Lest We Forget
Julie Myatt MA
Award-winning Global Internal and External Communications Consultant | Storyteller | Content Creator | Digital Nomad | Freelance Writer | Strategic Communications
Remembrance Day is observed every year on 11 November, commemorating the anniversary of the armistice which marked the end of World War One.
This is a great time for communities across Britain to come together and remember the service and sacrifice, friendship, and collaboration of the men and women of Britain, the Commonwealth, and Allied nations who fought together. We remember the Armed Forces, and their families, the vital role played by the emergency services, and those that have lost their lives as a result of conflict or terrorism.
MY FAMILY'S STORY
From the end of the 19th century, my grandfather, Charles Whitley travelled regularly from Jersey on a local ship, captained by my great grandfather to make the most of the Atlantic Cod Trade. They sailed from Jersey to Italy to pick up salt and then on to a small colony of Jersey people in Gaspe, Quebec, Canada. There, cod was salted and then my grandfather sailed to South America to deliver the fish. They then sailed back to Jersey.

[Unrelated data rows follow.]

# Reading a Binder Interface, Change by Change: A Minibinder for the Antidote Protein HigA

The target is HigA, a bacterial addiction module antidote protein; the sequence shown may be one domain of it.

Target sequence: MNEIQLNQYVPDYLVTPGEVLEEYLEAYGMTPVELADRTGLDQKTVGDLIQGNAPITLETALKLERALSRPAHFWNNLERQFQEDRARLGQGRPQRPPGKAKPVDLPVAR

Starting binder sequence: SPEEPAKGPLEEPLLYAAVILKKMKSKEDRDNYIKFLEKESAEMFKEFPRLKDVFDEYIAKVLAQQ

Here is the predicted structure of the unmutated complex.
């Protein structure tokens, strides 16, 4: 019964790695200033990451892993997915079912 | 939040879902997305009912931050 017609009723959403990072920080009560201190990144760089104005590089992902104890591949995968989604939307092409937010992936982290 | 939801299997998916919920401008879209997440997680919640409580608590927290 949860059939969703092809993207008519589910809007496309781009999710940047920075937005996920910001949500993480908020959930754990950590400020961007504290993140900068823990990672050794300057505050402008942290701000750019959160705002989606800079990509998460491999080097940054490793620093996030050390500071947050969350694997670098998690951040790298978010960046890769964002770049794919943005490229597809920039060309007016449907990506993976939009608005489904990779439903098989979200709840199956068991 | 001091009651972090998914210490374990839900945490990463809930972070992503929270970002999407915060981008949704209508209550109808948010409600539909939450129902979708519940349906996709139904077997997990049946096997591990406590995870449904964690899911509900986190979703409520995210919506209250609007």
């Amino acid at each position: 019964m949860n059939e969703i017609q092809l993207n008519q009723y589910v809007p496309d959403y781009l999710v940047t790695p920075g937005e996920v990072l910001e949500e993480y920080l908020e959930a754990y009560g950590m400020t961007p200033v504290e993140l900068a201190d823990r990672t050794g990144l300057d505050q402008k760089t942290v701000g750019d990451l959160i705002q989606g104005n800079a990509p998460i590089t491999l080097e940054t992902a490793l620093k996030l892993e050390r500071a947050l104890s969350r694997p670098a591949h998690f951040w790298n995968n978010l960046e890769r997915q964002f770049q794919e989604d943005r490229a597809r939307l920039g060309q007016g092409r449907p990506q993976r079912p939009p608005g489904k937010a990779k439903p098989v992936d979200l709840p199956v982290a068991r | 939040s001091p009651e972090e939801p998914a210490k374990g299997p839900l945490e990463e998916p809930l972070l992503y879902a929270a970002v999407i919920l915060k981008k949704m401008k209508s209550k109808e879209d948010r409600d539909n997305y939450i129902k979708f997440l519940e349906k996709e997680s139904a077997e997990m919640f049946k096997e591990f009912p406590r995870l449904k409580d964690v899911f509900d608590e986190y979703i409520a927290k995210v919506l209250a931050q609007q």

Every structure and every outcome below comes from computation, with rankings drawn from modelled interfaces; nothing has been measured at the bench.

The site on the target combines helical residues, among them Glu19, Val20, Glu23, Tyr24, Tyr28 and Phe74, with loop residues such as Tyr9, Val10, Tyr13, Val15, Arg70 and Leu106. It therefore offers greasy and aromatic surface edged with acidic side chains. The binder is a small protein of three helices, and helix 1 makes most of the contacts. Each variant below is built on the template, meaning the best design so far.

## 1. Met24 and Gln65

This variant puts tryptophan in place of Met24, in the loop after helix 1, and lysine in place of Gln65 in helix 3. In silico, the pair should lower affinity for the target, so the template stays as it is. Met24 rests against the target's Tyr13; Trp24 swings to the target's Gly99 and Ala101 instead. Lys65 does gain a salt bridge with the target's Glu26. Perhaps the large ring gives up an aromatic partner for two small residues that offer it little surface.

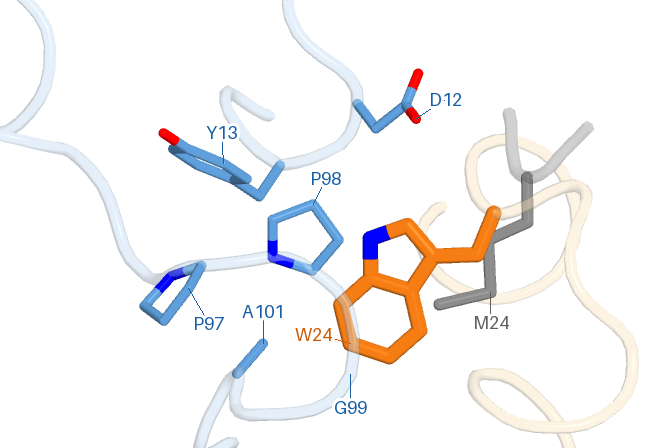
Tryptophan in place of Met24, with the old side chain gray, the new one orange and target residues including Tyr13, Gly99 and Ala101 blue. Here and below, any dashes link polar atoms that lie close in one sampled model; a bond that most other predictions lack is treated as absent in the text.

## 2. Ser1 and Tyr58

On one of those trips, he stayed in Canada eventually moving to Montreal and marrying my grandmother who was working ‘in service’ for an aristocratic family.
In November 1917, Granddad joined the Canadian Overseas Expeditionary Force to serve with the 9th Canadian Field Ambulance corps on the front line in Northern France. He was 35 and with two infant children; my aunts - Dorothy and Marjorie Whitley. He was paid C$45 a month which is worth £427 in today’s money – very little for serving on the front line during WW1.
Whilst serving in France my grandfather would take the wounded from the field of battle to the places where doctors and nurses could treat them behind the front line in a field hospital then on to a stationary hospital if seriously injured. Owing to the number of wounded, hospitals were set up in any available buildings, such as abandoned chateaux. Some of the troops would be patched up and sent back to the front line or if more seriously injured taken to a convalescence hospital based in the UK which was used to treat Canadian Commonwealth troops.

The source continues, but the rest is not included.